Investigadores de Sinaloa crean tomate que reduce la hipertensión

Foto: Pixabay

Investigadores de la Facultad de Ciencias Químico-Biológicas de la Universidad Autónoma de Sinaloa (UAS) lograron manipular genéticamente tomates de la región para incorporarle una proteína del amaranto, la cual contribuye a reducir la hipertensión en personas.
 
El trabajo, realizado por científicos mexicanos, se ha hecho notar a nivel internacional por ser el único que modifica la genética del tomate para prevenir y enfrentar la hipertensión, enfermedad que afecta a 30% de la población del mundo, de acuerdo a la Organización Mundial de la Salud.
 
“Hicimos revisiones de la literatura científica, encontramos algunas proteínas y en ellas péptidos bioactivos que ayudan a disminuir la hipertensión. Uno de estos está compuesto por dos aminoácidos (valina y tirosina) que ha demostrado en ratas que disminuye la hipertensión”, declara la doctora Lourdes Janeth Germán Báez, quien encabeza al equipo científico del Laboratorio de Biotecnología e Ingeniería Genética de la UAS.
 
La especialista en genética vegetal agrega que purificar y producir la proteína sola para consumo puede ser caro, por ello se pensó en un modelo que pudiera incorporarlo al tomate, producto ampliamente consumido por la población mundial.
 
Fue así que una vez identificada la proteína amarantina, se extrajo del amaranto, se purifico, aisló y secuenció para poder ser expresada en tomate.
 
Sobre cómo actúa la amarantina en el organismo humano, la doctora Germán Báez explica que en los pulmones y otros órganos se encuentra la llamada enzima convertidora de angiotensina (ECA), la cual hidroliza el decapeptido Angiotensina I convirtiéndolo en Angiotensina II, péptido que eleva la presión arterial.
 
“La característica que tiene la proteína es que actúa como inhibidor de ECA, impide su función.

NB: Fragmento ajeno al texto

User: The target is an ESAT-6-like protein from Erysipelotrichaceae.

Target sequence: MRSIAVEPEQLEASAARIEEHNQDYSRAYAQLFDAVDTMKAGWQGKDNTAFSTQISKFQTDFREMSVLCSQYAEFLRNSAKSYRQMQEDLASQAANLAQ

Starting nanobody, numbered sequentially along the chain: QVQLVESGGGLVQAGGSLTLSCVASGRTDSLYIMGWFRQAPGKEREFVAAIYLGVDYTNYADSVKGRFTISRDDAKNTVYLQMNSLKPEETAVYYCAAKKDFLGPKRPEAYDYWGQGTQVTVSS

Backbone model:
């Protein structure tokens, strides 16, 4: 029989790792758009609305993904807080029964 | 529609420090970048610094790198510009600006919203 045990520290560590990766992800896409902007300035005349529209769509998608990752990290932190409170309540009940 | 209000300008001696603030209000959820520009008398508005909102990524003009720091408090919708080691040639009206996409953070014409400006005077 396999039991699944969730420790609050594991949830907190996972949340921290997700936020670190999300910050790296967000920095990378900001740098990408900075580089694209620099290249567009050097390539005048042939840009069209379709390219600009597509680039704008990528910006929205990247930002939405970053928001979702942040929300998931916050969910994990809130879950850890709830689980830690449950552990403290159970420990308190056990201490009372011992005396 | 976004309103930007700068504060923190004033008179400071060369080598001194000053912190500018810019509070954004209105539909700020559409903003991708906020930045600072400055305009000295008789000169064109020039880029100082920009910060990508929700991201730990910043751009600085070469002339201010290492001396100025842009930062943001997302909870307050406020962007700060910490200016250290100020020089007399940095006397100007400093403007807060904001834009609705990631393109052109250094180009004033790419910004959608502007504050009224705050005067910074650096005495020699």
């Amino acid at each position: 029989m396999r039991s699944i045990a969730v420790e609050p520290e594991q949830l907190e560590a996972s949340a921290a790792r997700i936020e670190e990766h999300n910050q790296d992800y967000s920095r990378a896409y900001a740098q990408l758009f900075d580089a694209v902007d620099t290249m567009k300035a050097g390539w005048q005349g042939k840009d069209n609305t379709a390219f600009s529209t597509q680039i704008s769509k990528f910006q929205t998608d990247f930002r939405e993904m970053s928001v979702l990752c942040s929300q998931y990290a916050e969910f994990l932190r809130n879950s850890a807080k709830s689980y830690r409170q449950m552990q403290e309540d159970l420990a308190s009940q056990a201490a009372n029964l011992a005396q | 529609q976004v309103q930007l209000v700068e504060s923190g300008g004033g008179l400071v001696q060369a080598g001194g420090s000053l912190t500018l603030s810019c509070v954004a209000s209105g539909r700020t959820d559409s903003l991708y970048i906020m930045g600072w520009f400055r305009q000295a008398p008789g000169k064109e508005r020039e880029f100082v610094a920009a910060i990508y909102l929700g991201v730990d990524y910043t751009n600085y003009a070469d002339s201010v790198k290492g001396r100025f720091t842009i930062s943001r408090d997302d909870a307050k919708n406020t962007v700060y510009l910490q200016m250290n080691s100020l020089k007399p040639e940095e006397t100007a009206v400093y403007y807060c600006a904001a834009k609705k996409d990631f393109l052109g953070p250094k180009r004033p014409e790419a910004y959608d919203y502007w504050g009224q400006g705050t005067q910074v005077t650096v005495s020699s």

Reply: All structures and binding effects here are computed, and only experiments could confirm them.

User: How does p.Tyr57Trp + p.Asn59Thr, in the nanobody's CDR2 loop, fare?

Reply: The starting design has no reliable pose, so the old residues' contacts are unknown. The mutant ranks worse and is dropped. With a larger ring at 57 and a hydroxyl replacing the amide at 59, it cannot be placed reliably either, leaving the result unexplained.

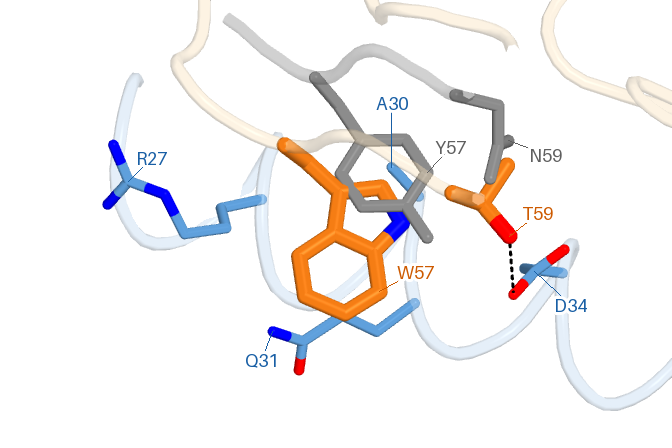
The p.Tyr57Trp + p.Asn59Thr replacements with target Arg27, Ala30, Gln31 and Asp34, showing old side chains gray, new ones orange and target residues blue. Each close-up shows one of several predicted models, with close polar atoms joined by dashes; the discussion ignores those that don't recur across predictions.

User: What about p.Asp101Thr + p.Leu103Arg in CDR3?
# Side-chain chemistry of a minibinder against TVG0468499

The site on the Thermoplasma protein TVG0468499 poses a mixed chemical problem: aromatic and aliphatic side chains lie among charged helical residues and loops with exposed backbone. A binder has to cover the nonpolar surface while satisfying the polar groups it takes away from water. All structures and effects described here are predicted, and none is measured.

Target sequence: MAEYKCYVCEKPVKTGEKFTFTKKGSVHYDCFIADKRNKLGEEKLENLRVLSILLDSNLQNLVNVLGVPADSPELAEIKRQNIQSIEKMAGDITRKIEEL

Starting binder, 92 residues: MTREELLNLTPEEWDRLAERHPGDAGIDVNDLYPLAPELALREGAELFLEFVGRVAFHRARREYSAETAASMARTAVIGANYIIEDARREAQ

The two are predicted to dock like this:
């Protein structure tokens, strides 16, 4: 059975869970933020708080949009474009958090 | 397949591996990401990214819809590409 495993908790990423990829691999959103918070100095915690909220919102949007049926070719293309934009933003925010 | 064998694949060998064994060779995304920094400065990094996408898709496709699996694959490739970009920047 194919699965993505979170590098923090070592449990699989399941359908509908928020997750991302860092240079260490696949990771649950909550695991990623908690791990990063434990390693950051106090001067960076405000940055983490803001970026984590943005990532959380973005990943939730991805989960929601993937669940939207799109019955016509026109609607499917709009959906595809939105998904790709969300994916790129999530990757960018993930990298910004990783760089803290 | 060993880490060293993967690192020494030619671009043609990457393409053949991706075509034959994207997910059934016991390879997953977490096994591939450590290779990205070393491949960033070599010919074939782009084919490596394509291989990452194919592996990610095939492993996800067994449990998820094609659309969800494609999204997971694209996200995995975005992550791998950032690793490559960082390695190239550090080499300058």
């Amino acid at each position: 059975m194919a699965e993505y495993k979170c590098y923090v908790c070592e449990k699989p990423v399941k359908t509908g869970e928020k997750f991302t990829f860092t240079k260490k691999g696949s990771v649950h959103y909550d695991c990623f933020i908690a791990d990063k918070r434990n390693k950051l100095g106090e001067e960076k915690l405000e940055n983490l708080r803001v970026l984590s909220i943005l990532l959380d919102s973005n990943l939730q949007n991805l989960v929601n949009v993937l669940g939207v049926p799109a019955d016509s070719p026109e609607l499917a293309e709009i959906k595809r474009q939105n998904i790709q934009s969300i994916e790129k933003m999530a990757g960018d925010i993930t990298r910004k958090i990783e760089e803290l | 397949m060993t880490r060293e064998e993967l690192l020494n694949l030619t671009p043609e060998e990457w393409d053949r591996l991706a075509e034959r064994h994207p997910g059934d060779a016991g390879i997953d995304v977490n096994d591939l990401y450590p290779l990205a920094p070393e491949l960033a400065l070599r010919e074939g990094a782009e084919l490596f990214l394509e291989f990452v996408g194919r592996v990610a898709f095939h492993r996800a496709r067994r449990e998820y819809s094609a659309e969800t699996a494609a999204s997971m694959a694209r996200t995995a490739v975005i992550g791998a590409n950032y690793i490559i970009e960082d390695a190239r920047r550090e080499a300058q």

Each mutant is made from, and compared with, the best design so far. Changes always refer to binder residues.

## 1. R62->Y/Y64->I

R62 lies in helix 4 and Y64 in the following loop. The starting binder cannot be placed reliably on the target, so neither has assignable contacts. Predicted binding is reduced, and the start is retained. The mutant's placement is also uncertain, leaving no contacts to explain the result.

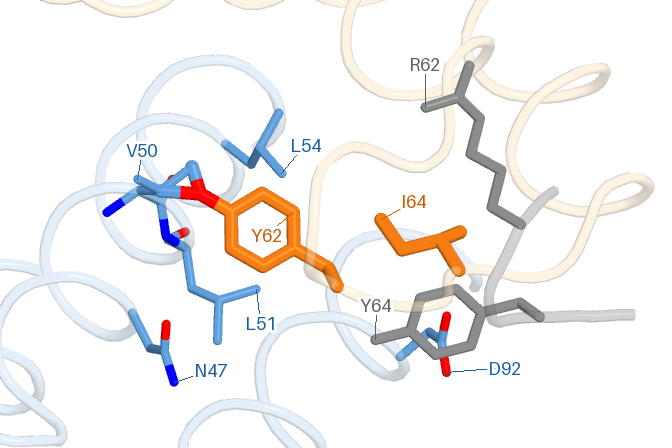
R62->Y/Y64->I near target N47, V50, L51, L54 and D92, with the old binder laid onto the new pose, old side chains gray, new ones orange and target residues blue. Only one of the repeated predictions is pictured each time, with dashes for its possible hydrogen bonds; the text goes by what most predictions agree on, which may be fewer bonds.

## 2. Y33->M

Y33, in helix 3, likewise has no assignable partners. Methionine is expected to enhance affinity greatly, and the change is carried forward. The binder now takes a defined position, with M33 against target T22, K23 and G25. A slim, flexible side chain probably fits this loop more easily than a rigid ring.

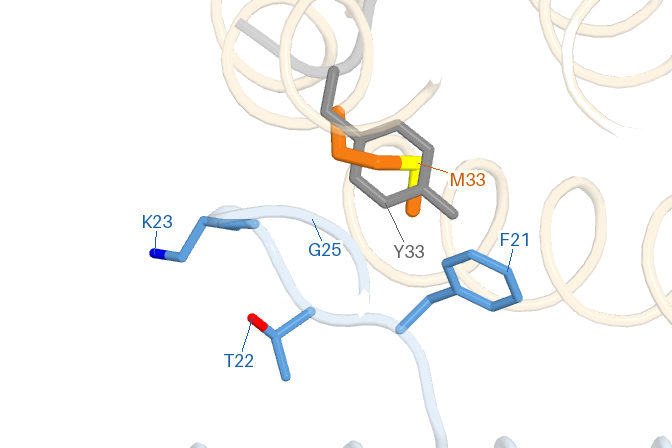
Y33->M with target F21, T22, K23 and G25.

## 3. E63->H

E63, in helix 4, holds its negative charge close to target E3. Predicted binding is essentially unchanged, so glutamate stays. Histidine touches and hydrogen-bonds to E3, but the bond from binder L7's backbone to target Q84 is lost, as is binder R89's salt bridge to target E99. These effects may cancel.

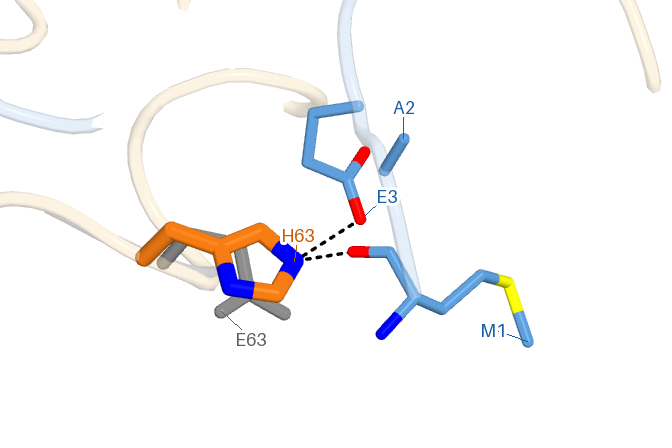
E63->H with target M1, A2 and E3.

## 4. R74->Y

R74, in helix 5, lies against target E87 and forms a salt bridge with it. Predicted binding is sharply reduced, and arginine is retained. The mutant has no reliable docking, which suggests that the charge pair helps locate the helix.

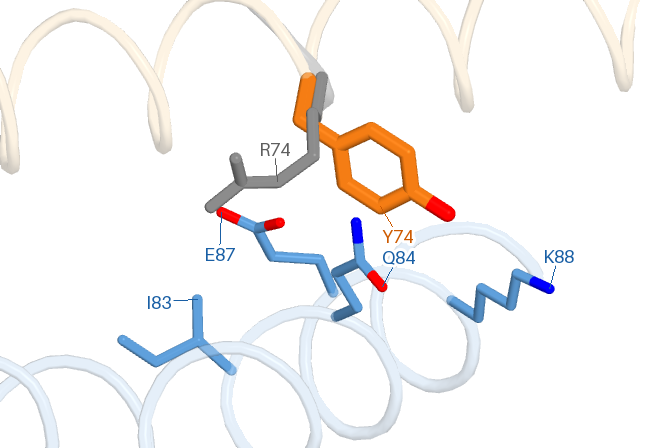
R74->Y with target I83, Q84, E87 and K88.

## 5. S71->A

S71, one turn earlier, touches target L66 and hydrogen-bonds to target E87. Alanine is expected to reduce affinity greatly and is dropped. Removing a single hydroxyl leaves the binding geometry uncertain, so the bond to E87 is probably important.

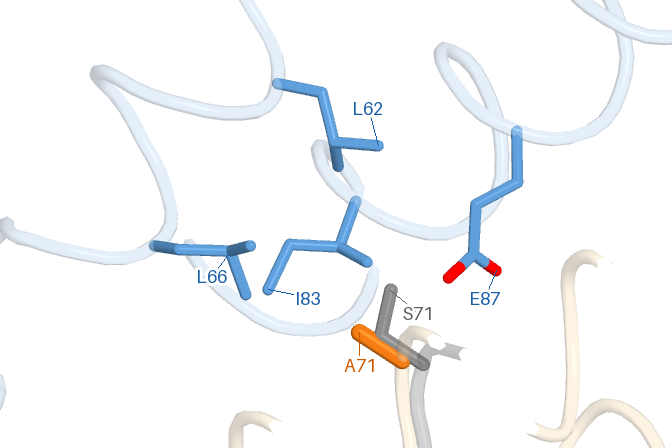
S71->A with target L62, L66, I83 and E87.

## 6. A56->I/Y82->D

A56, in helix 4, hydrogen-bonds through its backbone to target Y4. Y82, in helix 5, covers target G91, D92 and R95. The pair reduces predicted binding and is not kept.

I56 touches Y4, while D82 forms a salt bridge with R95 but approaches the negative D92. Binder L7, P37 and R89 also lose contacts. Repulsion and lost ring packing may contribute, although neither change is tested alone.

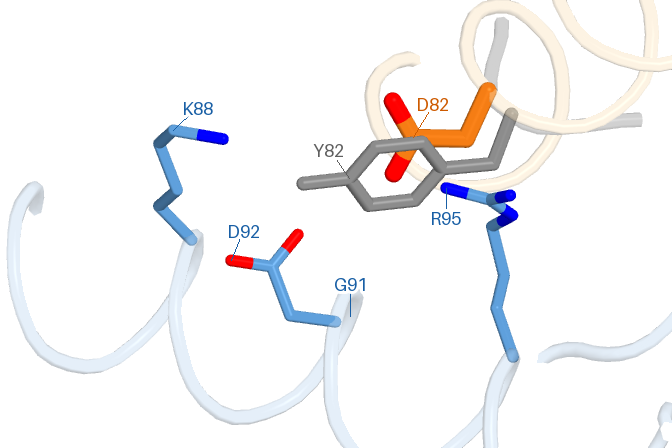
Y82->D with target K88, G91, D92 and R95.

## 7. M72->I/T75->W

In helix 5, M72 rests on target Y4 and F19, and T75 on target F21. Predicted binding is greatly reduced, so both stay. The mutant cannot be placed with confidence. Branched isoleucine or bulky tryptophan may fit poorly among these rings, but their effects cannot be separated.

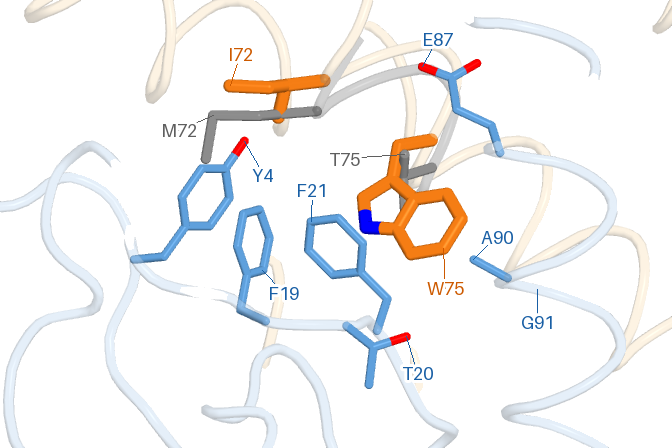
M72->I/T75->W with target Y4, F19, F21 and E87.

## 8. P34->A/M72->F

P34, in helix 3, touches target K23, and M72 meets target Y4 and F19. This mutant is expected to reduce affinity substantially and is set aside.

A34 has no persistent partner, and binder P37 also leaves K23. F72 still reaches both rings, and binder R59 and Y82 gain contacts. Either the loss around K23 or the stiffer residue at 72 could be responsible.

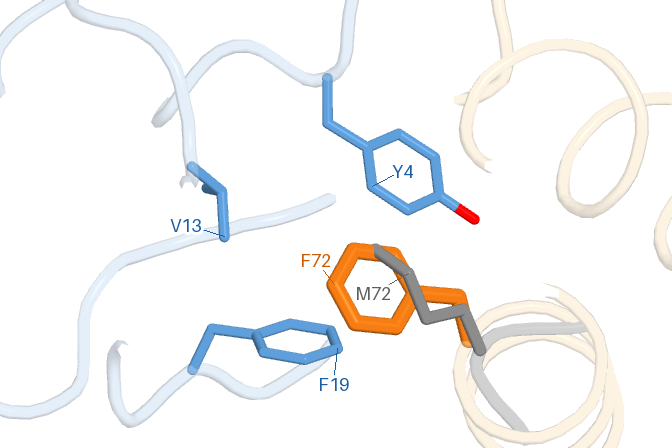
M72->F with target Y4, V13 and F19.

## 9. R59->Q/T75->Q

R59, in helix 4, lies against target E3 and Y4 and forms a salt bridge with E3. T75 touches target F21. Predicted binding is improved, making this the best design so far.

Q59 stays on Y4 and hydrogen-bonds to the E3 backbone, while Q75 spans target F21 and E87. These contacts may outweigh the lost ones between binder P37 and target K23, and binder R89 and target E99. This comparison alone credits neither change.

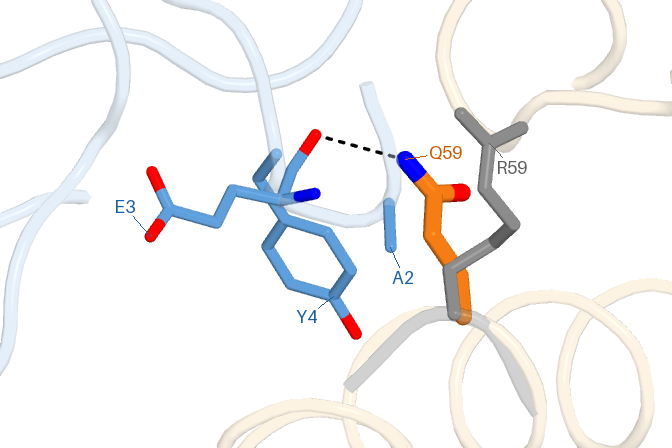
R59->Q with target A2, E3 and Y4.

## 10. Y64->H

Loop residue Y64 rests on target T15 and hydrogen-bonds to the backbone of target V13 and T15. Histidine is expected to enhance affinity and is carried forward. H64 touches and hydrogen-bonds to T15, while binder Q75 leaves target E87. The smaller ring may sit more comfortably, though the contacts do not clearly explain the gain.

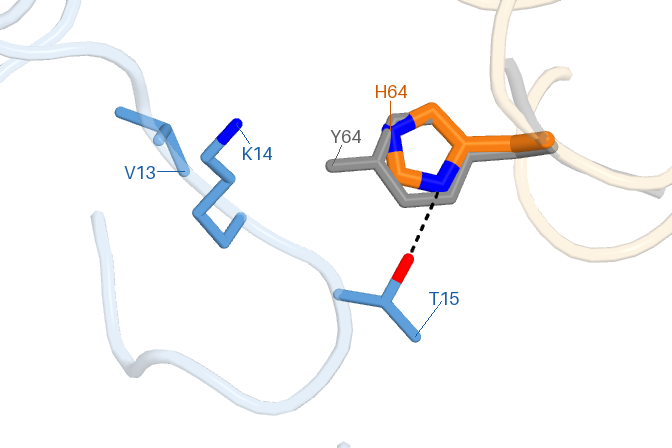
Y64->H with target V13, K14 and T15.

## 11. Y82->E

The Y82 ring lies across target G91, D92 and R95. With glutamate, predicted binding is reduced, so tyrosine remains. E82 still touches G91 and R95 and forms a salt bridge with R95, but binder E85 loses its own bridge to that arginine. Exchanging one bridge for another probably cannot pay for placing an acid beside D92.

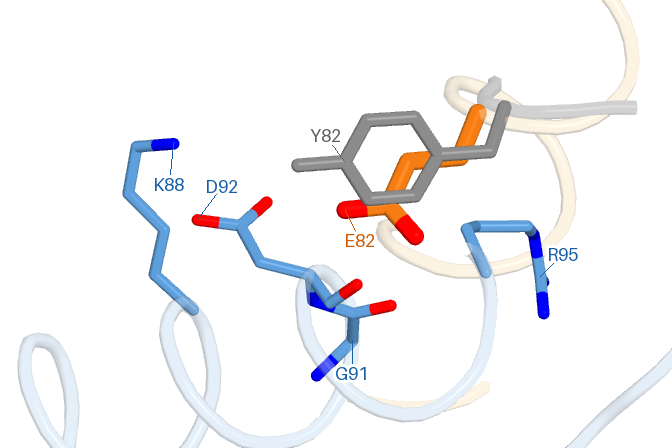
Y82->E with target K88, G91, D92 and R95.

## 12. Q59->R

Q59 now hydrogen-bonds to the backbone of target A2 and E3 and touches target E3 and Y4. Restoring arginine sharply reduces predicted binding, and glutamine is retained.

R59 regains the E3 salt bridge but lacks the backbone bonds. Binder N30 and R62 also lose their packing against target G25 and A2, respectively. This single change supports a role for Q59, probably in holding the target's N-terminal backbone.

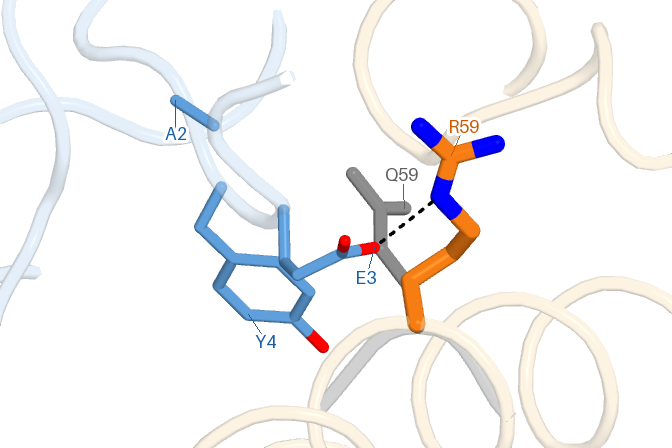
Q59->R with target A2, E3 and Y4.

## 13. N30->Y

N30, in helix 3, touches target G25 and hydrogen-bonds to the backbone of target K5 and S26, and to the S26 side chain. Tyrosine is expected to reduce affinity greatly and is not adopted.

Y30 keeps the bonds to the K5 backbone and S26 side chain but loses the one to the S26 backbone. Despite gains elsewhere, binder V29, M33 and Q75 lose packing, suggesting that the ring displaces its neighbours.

Esa actividad la realiza el tomate si hay una sobreactividad de la enzima y la normaliza, de manera que si la persona que consume el fruto no es hipertensa no le hace daño”, puntualizó y añadió que se buscará probarlo en humanos.
 
El equipo científico de la UAS comprobó que con la incorporación de la amarantina en el tomate aumenta 20 por ciento la presencia de proteína en comparación de uno no transformado, así como de aminoácidos esenciales, que se eleva en 40 por ciento. Además incrementa 13 veces su potencial antihipertensivo, por lo que compite con soya, garbanzo y frijol que han comprobado ese efecto en humanos.
 
“Al transformar genéticamente al tomate le damos más valor nutrimental, por la incorporación de aminoácidos y proteínas, y nutracéutico porque el péptido reduce la hipertensión.
 
El método para manipular genéticamente al fruto no implica gran inversión, ni en insumos ni en materia prima; no requiere condiciones especiales para su cultivo, de manera que para generar la semilla el costo en muy bajo”, concluye la científica sinaloense.
 
Con información de La Jornada y Agencia ID.